No offense taken. Blossoming can be a pretty grizzly unsentimental affair for instance if you’re a fly and the blossoming flower is a fly catcher. Nature’s opulence can be lethal at the same time as frilly.
That said, I would be inclined to celebrate technology in general and AI in particular if the human environment in which it was created was enlightened and humane rather than outright dystopian. In either case, blossoming seems strangely appropriate even if radically different depending on context (as in The Picture Of Dorian Grey) .
A significant problem with AI creeping into all aspects of our daily lives is likely going to be a general atrophy of human cognitive ability as we loose the necessity of solving so many every-day kind of problems and issues – at least in a large part of society. It may be argued that not having to think about or solve any sort of basic problem will only free people up to devote their energy towards more complex ones, but except for a small segment of society that gets highly expensive and extensive training, that will probably remain just the usual bs intended to snooker the rubes. A better general pattern for increasing the odds of our extinction could hardly be thought up on purpose.
Interesting how science fiction has covered so much of this and I’m also amazed at how cavalierly I used to toss off those issues as never-in-my-lifetime back in my SiFi reading days.
Interesting that you raise these points and how sci fi has covered them years ago. I have been suggesting on reddit that the time-travelling show ‘Travelers’ is following Asimov’s ‘The End of Eternity’ in its broad plotting. One other contributor who is clearly also old enough to have gobbled up real books on the subject in their youth, said they’d have posted the same thing, had I not done so.
TV is currently obsessed with the idea of time travel to solve our current crises and although Travelers is novel in having a future AI “fixing the 21st century issues of climate change etc” in order that humanity does not die out, I (and this other commenter) raised the Asimovian hypothesis that humans must solve their own problems, else risk extinction by apathy as the “time-spanning quantum AI” solves (supposedly) all our problems.

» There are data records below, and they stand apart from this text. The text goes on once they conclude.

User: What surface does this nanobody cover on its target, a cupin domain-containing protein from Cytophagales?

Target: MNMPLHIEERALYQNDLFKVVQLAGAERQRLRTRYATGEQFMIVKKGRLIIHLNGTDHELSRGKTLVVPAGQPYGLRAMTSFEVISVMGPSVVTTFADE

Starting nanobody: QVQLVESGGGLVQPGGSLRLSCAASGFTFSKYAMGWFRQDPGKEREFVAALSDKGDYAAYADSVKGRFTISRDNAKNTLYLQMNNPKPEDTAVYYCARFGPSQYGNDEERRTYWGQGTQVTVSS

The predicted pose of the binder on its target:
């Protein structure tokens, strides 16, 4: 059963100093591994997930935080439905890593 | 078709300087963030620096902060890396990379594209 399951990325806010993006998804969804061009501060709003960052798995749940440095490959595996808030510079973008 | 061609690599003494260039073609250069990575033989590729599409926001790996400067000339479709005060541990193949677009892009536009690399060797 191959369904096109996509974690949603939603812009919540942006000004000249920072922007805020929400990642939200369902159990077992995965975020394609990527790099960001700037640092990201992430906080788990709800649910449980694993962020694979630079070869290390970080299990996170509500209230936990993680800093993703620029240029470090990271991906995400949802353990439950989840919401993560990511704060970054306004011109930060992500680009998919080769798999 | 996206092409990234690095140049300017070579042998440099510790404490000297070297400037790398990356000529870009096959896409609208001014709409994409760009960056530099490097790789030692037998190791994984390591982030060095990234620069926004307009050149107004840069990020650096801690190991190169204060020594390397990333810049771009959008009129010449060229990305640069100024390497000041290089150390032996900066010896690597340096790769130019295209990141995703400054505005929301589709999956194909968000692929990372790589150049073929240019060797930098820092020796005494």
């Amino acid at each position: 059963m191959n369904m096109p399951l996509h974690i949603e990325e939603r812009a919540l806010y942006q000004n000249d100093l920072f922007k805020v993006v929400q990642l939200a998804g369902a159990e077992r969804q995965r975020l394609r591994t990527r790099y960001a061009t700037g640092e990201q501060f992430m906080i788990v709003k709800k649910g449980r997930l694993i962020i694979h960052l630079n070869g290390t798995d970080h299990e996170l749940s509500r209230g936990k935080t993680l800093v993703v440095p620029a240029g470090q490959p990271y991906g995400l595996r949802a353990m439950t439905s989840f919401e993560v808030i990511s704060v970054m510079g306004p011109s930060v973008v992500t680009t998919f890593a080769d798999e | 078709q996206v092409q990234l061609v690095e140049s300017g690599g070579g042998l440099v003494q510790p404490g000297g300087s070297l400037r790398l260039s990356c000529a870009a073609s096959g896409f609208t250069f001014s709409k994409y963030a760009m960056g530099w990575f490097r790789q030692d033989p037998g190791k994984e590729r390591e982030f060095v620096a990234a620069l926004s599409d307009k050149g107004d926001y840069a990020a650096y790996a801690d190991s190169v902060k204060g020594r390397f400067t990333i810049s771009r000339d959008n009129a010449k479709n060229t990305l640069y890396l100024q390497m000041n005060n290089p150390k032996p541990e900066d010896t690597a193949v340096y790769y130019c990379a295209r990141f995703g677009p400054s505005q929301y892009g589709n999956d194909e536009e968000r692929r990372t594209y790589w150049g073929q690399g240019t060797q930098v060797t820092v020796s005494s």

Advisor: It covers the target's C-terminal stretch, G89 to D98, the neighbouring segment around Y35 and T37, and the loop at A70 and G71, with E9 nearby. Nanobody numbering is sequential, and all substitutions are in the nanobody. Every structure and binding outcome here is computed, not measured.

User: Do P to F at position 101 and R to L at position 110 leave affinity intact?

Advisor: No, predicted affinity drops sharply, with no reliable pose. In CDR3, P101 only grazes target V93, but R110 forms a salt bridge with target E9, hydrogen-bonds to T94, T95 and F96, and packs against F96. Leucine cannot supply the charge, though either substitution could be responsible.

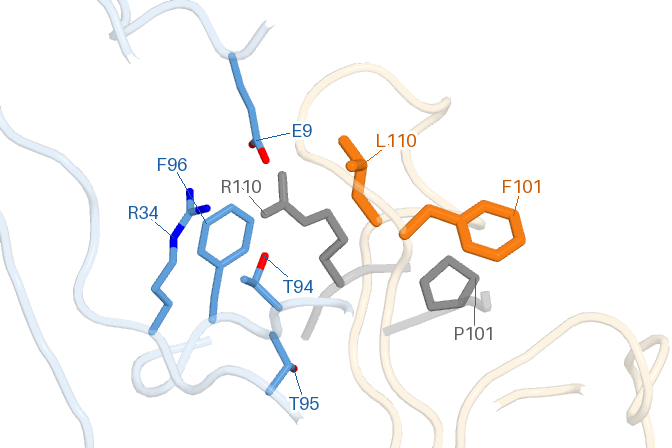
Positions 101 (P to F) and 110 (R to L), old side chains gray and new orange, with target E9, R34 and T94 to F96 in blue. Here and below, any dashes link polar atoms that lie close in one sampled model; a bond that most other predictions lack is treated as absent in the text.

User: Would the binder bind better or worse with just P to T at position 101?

The push for “personalized” AI education is already happening. Besides not being personalized this computer education is dumbed down. The hedge funds pushing it foresee ai replacing teachers in your childrens’ schools. Taxpayers will buy it because they will say it will save $$. Only the Gateses and Zuckerbergs kids will have real teachers and no tech in their schools as they educate the next generation of leaders. Scared Teacher
I find it curious that so many people forget the we already have lethal autonomous weapons in service, and they have been in use for over a century.
They are called land mines (OK also water mines).
They may mostly be simply looking, but hey, they autonomously input data and make a decision and take potentially lethal action. And many of these mines have been very sophisticated computers for decades..
And really the debate is therefore nothing new. The entire campaign against landmines is really the same thing.
Here’s a fun ‘ethics of autonomous killing machines’ point: landmines are commonly designed to maim, not kill, as this imposes a greater burden on the military and society of the injured person.
The ethical and moral spheres, in theory, are the domain of the church.
Perhaps funny but the church should be funding/leading the development of a Jiminy Cricket (JC) AI that would compete with the commercial and government funded AI’s for our attention.
Christian, Muslim, Buddhist, Hindu, Humanist, Scientific….. AI’s, let’s get them all online.
Note Alexia’s advice today: Kill Your Foster Parents
As I was musing above, we may not need to worry about GW after all.
Oops, (AI or GW) as J.K. Galbreith observed re. the difference between Communism and Capitalism (in Capitalism man exploits man), I had it the other way around.